▶ **WHAT TO WORK ON**
What you write must match, character for character, the lines from the one with "The binder's first" down to the one with "Next come L18->M, Y38->E" in the listing below, minus its pictures.

▶ **INFORMATION PROVIDED**
= = = = =
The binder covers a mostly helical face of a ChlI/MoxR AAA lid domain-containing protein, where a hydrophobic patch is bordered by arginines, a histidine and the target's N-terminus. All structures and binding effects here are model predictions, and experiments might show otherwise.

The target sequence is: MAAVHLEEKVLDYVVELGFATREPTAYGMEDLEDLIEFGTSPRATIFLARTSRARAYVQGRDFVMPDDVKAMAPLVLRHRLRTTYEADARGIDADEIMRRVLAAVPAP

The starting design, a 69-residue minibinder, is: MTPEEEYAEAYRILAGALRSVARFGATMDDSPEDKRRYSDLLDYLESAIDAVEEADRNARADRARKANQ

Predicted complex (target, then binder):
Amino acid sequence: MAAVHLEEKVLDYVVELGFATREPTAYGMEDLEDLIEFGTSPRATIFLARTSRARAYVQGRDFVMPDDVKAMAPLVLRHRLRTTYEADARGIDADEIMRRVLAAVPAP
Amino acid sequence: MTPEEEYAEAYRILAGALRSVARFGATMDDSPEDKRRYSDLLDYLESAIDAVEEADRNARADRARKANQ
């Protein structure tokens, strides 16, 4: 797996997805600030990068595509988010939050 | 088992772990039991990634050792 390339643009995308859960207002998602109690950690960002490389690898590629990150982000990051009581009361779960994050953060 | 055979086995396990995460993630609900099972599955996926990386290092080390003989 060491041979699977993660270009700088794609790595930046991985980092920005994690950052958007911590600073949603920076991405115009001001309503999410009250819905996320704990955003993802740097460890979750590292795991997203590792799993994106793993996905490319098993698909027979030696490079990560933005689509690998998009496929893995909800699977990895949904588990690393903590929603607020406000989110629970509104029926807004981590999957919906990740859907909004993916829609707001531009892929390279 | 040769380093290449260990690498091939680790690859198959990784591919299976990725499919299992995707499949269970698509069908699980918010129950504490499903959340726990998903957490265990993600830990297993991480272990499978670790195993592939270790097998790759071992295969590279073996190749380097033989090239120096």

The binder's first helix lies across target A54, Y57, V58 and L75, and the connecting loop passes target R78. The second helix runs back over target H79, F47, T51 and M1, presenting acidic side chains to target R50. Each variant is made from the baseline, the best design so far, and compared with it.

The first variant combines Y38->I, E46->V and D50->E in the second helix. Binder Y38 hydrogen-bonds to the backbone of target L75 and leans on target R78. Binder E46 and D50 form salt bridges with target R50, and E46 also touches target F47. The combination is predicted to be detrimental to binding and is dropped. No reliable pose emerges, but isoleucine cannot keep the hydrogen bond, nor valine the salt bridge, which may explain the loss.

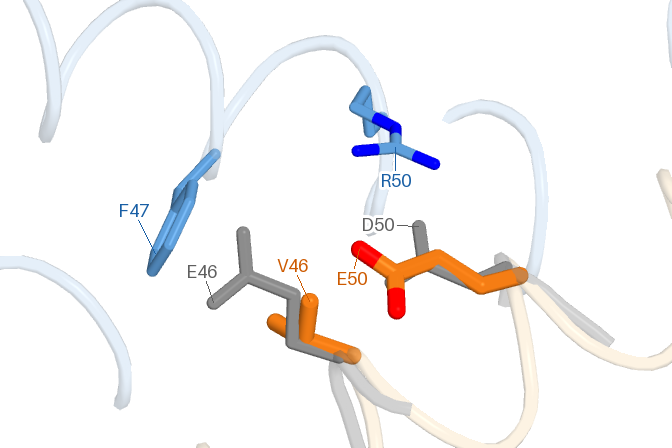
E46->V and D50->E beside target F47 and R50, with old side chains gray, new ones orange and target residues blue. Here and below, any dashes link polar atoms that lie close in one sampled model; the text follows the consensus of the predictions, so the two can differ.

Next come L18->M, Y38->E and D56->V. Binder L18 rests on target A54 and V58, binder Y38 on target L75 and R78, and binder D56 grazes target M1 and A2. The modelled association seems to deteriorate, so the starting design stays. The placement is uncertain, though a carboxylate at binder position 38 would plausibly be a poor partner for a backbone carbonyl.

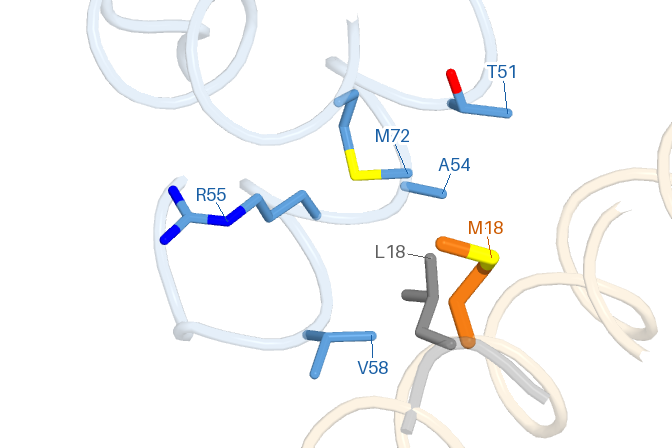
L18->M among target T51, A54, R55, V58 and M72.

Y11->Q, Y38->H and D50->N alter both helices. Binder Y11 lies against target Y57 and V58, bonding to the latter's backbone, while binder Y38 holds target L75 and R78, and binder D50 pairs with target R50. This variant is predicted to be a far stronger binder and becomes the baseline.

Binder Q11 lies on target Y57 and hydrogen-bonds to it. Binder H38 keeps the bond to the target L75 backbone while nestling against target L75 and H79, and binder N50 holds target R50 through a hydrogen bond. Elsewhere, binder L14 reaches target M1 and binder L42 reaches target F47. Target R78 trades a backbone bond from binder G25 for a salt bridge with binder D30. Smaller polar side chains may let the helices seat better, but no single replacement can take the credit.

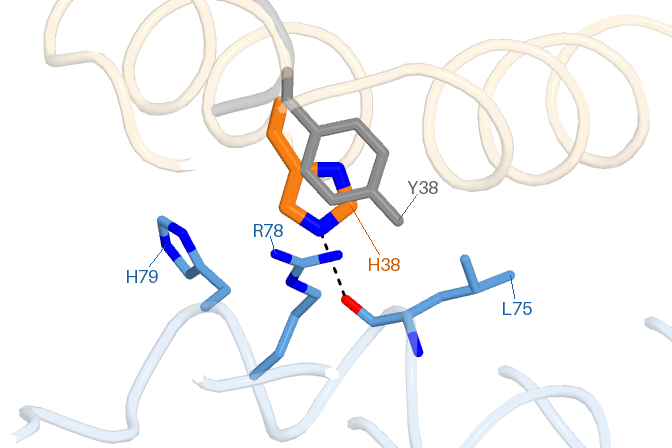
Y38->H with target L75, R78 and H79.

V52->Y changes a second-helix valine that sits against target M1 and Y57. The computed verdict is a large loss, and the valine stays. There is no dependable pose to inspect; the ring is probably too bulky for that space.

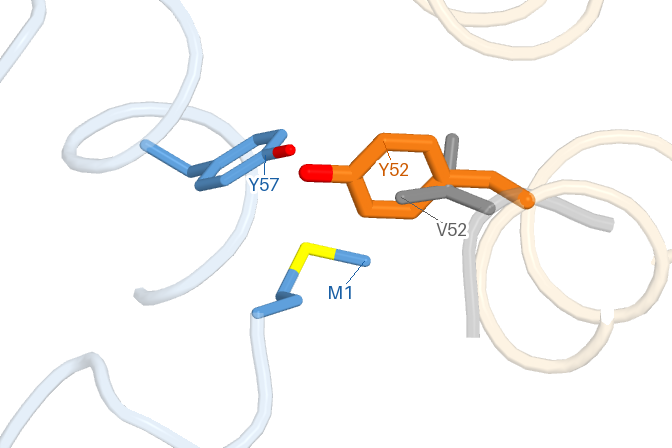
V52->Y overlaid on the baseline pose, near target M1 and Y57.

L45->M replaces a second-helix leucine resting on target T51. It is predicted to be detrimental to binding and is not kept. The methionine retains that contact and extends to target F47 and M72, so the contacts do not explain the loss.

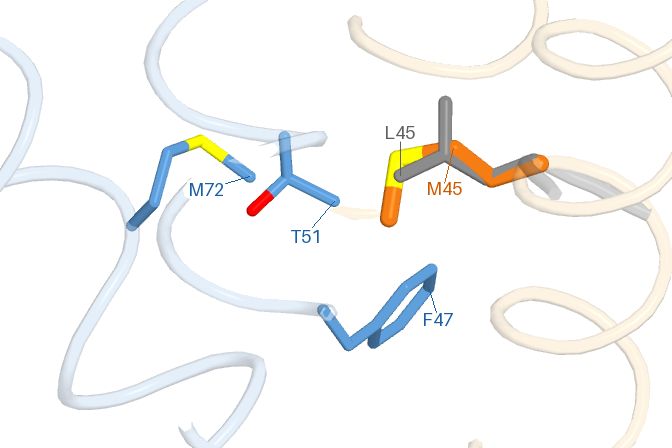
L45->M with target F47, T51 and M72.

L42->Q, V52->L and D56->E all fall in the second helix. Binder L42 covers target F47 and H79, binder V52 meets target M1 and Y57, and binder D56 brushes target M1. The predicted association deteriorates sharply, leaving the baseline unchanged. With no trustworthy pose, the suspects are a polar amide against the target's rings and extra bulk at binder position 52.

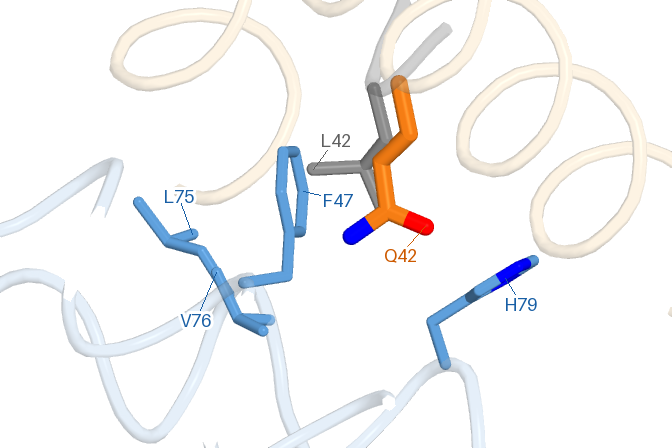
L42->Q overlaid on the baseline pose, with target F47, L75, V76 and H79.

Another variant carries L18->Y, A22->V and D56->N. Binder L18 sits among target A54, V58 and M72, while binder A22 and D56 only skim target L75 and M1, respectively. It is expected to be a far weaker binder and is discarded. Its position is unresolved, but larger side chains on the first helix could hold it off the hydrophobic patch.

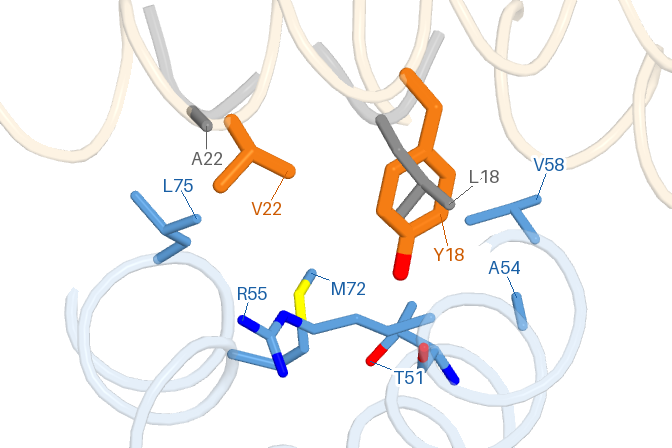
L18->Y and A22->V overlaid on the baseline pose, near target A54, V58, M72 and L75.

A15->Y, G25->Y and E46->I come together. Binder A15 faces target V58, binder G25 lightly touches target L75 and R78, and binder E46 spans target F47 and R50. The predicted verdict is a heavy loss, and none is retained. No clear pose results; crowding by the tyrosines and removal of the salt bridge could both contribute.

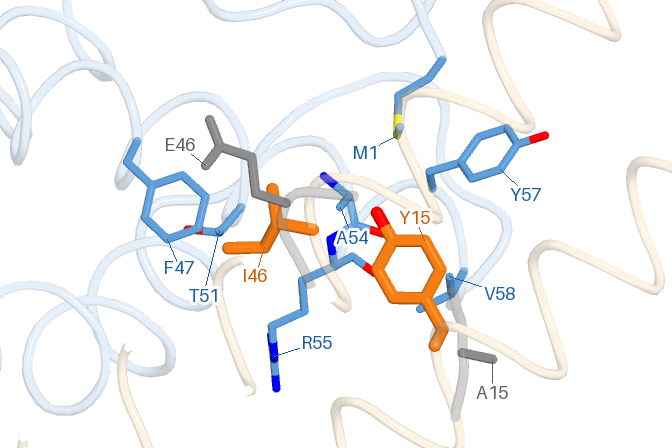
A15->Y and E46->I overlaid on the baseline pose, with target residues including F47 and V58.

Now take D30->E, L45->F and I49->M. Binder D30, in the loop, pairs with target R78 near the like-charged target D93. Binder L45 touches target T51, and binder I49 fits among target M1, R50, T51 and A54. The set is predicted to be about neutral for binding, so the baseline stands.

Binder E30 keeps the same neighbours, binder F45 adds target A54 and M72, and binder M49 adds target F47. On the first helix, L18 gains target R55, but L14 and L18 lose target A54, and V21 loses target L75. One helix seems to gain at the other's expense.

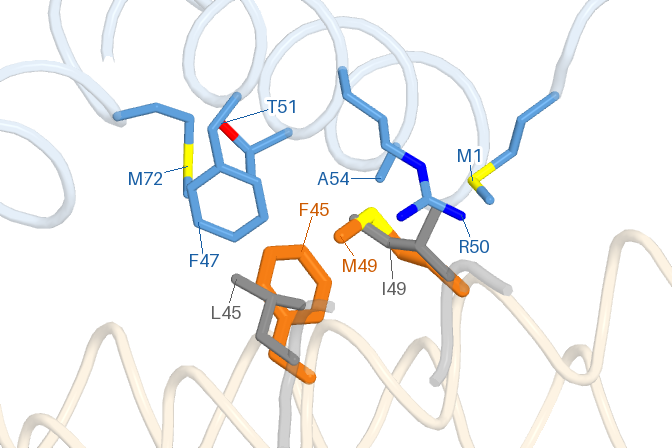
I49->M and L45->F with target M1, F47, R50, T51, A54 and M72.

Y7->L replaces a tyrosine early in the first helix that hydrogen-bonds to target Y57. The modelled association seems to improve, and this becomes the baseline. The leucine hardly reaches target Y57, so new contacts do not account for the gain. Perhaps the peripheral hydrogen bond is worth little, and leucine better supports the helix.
= = = = =
▶ **RESPONSE BELOW**
The binder's first helix lies across target A54, Y57, V58 and L75, and the connecting loop passes target R78. The second helix runs back over target H79, F47, T51 and M1, presenting acidic side chains to target R50. Each variant is made from the baseline, the best design so far, and compared with it.

The first variant combines Y38->I, E46->V and D50->E in the second helix. Binder Y38 hydrogen-bonds to the backbone of target L75 and leans on target R78. Binder E46 and D50 form salt bridges with target R50, and E46 also touches target F47. The combination is predicted to be detrimental to binding and is dropped. No reliable pose emerges, but isoleucine cannot keep the hydrogen bond, nor valine the salt bridge, which may explain the loss.

E46->V and D50->E beside target F47 and R50, with old side chains gray, new ones orange and target residues blue. Here and below, any dashes link polar atoms that lie close in one sampled model; the text follows the consensus of the predictions, so the two can differ.

Next come L18->M, Y38->E and D56->V. Binder L18 rests on target A54 and V58, binder Y38 on target L75 and R78, and binder D56 grazes target M1 and A2. The modelled association seems to deteriorate, so the starting design stays. The placement is uncertain, though a carboxylate at binder position 38 would plausibly be a poor partner for a backbone carbonyl.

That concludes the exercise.